▶ Data records
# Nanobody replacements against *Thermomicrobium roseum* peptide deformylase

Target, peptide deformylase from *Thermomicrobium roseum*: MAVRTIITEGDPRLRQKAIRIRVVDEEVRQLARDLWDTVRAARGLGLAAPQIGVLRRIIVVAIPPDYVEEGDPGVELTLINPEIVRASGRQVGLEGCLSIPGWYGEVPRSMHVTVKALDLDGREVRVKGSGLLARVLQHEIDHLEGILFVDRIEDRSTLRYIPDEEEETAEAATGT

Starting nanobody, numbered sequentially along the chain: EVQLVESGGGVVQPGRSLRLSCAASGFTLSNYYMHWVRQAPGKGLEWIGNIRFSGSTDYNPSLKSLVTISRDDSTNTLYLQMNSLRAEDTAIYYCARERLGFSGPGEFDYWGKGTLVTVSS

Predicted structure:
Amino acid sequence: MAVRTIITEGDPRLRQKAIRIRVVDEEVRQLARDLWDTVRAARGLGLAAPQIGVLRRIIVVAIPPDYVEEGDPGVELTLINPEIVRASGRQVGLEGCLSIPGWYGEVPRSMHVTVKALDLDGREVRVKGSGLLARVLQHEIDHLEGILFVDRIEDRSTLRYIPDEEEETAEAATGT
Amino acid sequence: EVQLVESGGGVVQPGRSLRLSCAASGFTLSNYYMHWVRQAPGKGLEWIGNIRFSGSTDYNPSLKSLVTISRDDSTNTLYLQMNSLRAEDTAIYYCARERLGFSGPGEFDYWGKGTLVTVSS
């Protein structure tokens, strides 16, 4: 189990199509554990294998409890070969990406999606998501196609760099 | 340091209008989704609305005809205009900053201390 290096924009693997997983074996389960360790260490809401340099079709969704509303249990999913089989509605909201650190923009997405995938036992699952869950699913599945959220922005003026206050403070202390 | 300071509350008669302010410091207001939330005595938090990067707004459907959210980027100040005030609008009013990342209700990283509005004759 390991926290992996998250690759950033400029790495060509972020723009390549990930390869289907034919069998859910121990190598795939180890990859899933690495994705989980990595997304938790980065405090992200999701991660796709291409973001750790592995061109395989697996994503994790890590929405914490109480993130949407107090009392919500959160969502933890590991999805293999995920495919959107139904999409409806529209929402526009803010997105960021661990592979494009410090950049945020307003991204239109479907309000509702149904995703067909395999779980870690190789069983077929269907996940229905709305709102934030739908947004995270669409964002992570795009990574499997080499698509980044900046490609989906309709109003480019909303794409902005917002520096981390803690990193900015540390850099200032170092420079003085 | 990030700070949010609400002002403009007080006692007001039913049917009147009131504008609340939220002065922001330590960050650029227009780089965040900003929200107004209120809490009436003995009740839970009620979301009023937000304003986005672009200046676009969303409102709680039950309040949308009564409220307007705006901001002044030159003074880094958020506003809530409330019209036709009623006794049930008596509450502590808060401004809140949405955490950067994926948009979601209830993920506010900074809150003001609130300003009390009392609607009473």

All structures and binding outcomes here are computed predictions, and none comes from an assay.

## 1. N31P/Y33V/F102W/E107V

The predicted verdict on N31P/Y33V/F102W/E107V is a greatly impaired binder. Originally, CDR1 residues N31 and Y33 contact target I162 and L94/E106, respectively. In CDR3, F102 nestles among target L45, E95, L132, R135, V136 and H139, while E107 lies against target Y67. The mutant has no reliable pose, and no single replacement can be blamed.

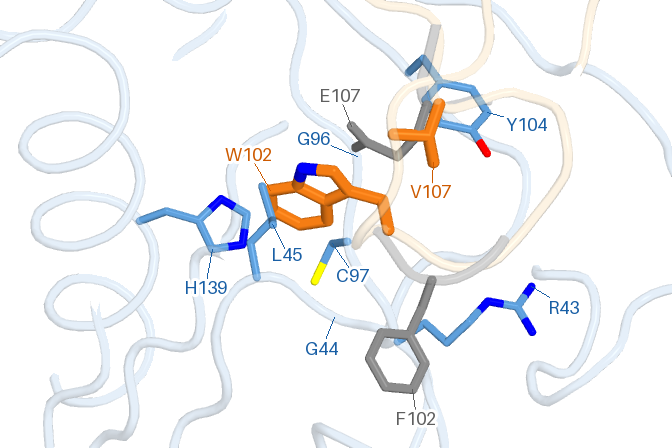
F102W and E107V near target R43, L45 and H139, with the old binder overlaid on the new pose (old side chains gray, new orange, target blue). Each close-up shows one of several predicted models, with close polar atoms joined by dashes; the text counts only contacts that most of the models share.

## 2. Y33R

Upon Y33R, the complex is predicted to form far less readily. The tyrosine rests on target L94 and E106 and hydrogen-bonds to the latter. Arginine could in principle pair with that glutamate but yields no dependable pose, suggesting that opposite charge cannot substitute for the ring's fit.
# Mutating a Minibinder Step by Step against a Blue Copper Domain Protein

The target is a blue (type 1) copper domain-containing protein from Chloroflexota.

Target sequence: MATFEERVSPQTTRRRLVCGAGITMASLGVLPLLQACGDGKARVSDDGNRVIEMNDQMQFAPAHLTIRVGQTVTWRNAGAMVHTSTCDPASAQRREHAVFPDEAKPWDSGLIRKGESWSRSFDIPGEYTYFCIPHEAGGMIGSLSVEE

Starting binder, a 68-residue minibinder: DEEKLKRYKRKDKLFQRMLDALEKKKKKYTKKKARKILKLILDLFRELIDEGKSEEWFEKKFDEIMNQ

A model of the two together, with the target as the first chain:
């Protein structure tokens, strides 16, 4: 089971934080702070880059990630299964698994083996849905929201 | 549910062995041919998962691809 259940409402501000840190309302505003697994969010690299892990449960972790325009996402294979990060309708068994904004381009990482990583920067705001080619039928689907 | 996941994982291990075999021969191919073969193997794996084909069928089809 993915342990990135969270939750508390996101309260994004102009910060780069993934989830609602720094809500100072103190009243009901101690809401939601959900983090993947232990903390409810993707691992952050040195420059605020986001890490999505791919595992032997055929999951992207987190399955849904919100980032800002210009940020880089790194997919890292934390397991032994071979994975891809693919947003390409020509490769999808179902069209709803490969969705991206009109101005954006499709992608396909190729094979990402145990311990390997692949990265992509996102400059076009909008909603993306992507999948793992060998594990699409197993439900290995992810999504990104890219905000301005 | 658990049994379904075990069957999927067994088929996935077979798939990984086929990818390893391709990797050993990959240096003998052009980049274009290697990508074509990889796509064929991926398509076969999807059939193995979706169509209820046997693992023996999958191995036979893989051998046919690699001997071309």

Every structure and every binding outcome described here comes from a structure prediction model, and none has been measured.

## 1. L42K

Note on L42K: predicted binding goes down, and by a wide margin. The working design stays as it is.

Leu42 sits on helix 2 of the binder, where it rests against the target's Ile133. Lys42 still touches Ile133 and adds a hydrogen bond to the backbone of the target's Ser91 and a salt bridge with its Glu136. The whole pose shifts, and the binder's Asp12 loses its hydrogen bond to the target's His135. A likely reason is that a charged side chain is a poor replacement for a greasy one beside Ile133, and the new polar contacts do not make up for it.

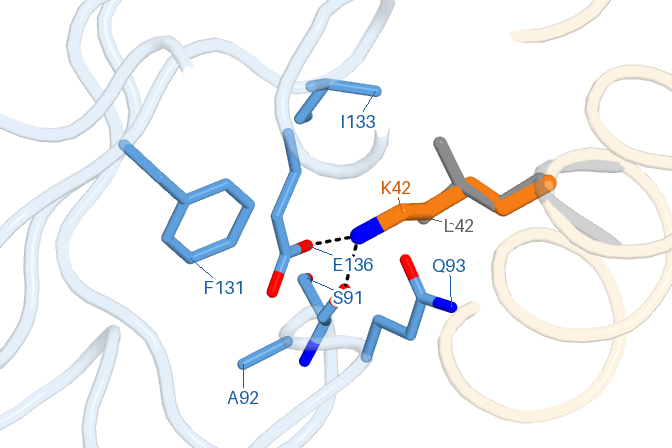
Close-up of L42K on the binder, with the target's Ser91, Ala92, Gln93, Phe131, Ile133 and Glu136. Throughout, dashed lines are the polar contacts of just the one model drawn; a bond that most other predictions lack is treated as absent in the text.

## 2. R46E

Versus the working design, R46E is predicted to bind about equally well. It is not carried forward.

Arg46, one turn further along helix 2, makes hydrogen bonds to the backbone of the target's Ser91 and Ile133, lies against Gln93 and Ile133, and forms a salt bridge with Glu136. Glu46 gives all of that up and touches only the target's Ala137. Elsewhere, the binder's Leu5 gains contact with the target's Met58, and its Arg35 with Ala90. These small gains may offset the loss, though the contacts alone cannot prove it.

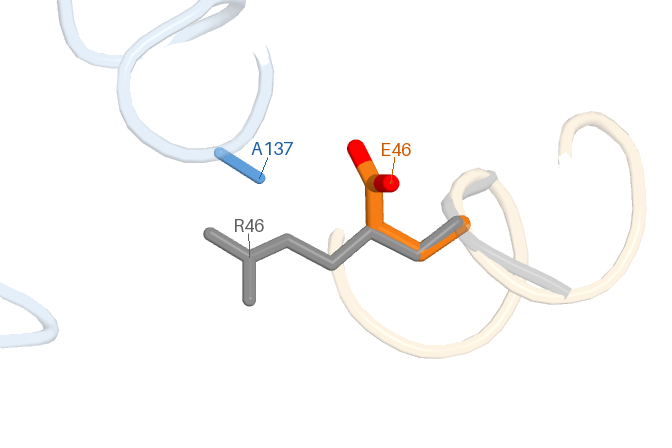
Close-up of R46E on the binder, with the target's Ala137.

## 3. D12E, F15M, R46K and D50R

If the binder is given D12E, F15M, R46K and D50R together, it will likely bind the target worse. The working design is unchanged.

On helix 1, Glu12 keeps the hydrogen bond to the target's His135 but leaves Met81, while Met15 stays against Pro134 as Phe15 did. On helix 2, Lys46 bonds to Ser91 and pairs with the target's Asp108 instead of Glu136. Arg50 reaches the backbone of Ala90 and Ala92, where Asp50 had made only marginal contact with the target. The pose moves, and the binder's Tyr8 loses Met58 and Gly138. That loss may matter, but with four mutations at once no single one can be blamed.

▶ Your objective
Output every record verbatim, excluding any picture it contains.

▶ Response box
# Nanobody replacements against *Thermomicrobium roseum* peptide deformylase

Target, peptide deformylase from *Thermomicrobium roseum*: MAVRTIITEGDPRLRQKAIRIRVVDEEVRQLARDLWDTVRAARGLGLAAPQIGVLRRIIVVAIPPDYVEEGDPGVELTLINPEIVRASGRQVGLEGCLSIPGWYGEVPRSMHVTVKALDLDGREVRVKGSGLLARVLQHEIDHLEGILFVDRIEDRSTLRYIPDEEEETAEAATGT

Starting nanobody, numbered sequentially along the chain: EVQLVESGGGVVQPGRSLRLSCAASGFTLSNYYMHWVRQAPGKGLEWIGNIRFSGSTDYNPSLKSLVTISRDDSTNTLYLQMNSLRAEDTAIYYCARERLGFSGPGEFDYWGKGTLVTVSS

Predicted structure:
Amino acid sequence: MAVRTIITEGDPRLRQKAIRIRVVDEEVRQLARDLWDTVRAARGLGLAAPQIGVLRRIIVVAIPPDYVEEGDPGVELTLINPEIVRASGRQVGLEGCLSIPGWYGEVPRSMHVTVKALDLDGREVRVKGSGLLARVLQHEIDHLEGILFVDRIEDRSTLRYIPDEEEETAEAATGT
Amino acid sequence: EVQLVESGGGVVQPGRSLRLSCAASGFTLSNYYMHWVRQAPGKGLEWIGNIRFSGSTDYNPSLKSLVTISRDDSTNTLYLQMNSLRAEDTAIYYCARERLGFSGPGEFDYWGKGTLVTVSS
């Protein structure tokens, strides 16, 4: 189990199509554990294998409890070969990406999606998501196609760099 | 340091209008989704609305005809205009900053201390 290096924009693997997983074996389960360790260490809401340099079709969704509303249990999913089989509605909201650190923009997405995938036992699952869950699913599945959220922005003026206050403070202390 | 300071509350008669302010410091207001939330005595938090990067707004459907959210980027100040005030609008009013990342209700990283509005004759 390991926290992996998250690759950033400029790495060509972020723009390549990930390869289907034919069998859910121990190598795939180890990859899933690495994705989980990595997304938790980065405090992200999701991660796709291409973001750790592995061109395989697996994503994790890590929405914490109480993130949407107090009392919500959160969502933890590991999805293999995920495919959107139904999409409806529209929402526009803010997105960021661990592979494009410090950049945020307003991204239109479907309000509702149904995703067909395999779980870690190789069983077929269907996940229905709305709102934030739908947004995270669409964002992570795009990574499997080499698509980044900046490609989906309709109003480019909303794409902005917002520096981390803690990193900015540390850099200032170092420079003085 | 990030700070949010609400002002403009007080006692007001039913049917009147009131504008609340939220002065922001330590960050650029227009780089965040900003929200107004209120809490009436003995009740839970009620979301009023937000304003986005672009200046676009969303409102709680039950309040949308009564409220307007705006901001002044030159003074880094958020506003809530409330019209036709009623006794049930008596509450502590808060401004809140949405955490950067994926948009979601209830993920506010900074809150003001609130300003009390009392609607009473």

All structures and binding outcomes here are computed predictions, and none comes from an assay.

## 1. N31P/Y33V/F102W/E107V

The predicted verdict on N31P/Y33V/F102W/E107V is a greatly impaired binder. Originally, CDR1 residues N31 and Y33 contact target I162 and L94/E106, respectively. In CDR3, F102 nestles among target L45, E95, L132, R135, V136 and H139, while E107 lies against target Y67. The mutant has no reliable pose, and no single replacement can be blamed.

F102W and E107V near target R43, L45 and H139, with the old binder overlaid on the new pose (old side chains gray, new orange, target blue). Each close-up shows one of several predicted models, with close polar atoms joined by dashes; the text counts only contacts that most of the models share.

## 2. Y33R

Upon Y33R, the complex is predicted to form far less readily. The tyrosine rests on target L94 and E106 and hydrogen-bonds to the latter. Arginine could in principle pair with that glutamate but yields no dependable pose, suggesting that opposite charge cannot substitute for the ring's fit.
# Mutating a Minibinder Step by Step against a Blue Copper Domain Protein

The target is a blue (type 1) copper domain-containing protein from Chloroflexota.

Target sequence: MATFEERVSPQTTRRRLVCGAGITMASLGVLPLLQACGDGKARVSDDGNRVIEMNDQMQFAPAHLTIRVGQTVTWRNAGAMVHTSTCDPASAQRREHAVFPDEAKPWDSGLIRKGESWSRSFDIPGEYTYFCIPHEAGGMIGSLSVEE

Starting binder, a 68-residue minibinder: DEEKLKRYKRKDKLFQRMLDALEKKKKKYTKKKARKILKLILDLFRELIDEGKSEEWFEKKFDEIMNQ

A model of the two together, with the target as the first chain:
């Protein structure tokens, strides 16, 4: 089971934080702070880059990630299964698994083996849905929201 | 549910062995041919998962691809 259940409402501000840190309302505003697994969010690299892990449960972790325009996402294979990060309708068994904004381009990482990583920067705001080619039928689907 | 996941994982291990075999021969191919073969193997794996084909069928089809 993915342990990135969270939750508390996101309260994004102009910060780069993934989830609602720094809500100072103190009243009901101690809401939601959900983090993947232990903390409810993707691992952050040195420059605020986001890490999505791919595992032997055929999951992207987190399955849904919100980032800002210009940020880089790194997919890292934390397991032994071979994975891809693919947003390409020509490769999808179902069209709803490969969705991206009109101005954006499709992608396909190729094979990402145990311990390997692949990265992509996102400059076009909008909603993306992507999948793992060998594990699409197993439900290995992810999504990104890219905000301005 | 658990049994379904075990069957999927067994088929996935077979798939990984086929990818390893391709990797050993990959240096003998052009980049274009290697990508074509990889796509064929991926398509076969999807059939193995979706169509209820046997693992023996999958191995036979893989051998046919690699001997071309």

Every structure and every binding outcome described here comes from a structure prediction model, and none has been measured.

## 1. L42K

Note on L42K: predicted binding goes down, and by a wide margin. The working design stays as it is.

Leu42 sits on helix 2 of the binder, where it rests against the target's Ile133. Lys42 still touches Ile133 and adds a hydrogen bond to the backbone of the target's Ser91 and a salt bridge with its Glu136. The whole pose shifts, and the binder's Asp12 loses its hydrogen bond to the target's His135. A likely reason is that a charged side chain is a poor replacement for a greasy one beside Ile133, and the new polar contacts do not make up for it.

Close-up of L42K on the binder, with the target's Ser91, Ala92, Gln93, Phe131, Ile133 and Glu136. Throughout, dashed lines are the polar contacts of just the one model drawn; a bond that most other predictions lack is treated as absent in the text.

## 2. R46E

Versus the working design, R46E is predicted to bind about equally well. It is not carried forward.

Arg46, one turn further along helix 2, makes hydrogen bonds to the backbone of the target's Ser91 and Ile133, lies against Gln93 and Ile133, and forms a salt bridge with Glu136. Glu46 gives all of that up and touches only the target's Ala137. Elsewhere, the binder's Leu5 gains contact with the target's Met58, and its Arg35 with Ala90. These small gains may offset the loss, though the contacts alone cannot prove it.

Close-up of R46E on the binder, with the target's Ala137.

## 3. D12E, F15M, R46K and D50R

If the binder is given D12E, F15M, R46K and D50R together, it will likely bind the target worse. The working design is unchanged.

On helix 1, Glu12 keeps the hydrogen bond to the target's His135 but leaves Met81, while Met15 stays against Pro134 as Phe15 did. On helix 2, Lys46 bonds to Ser91 and pairs with the target's Asp108 instead of Glu136. Arg50 reaches the backbone of Ala90 and Ala92, where Asp50 had made only marginal contact with the target. The pose moves, and the binder's Tyr8 loses Met58 and Gly138. That loss may matter, but with four mutations at once no single one can be blamed.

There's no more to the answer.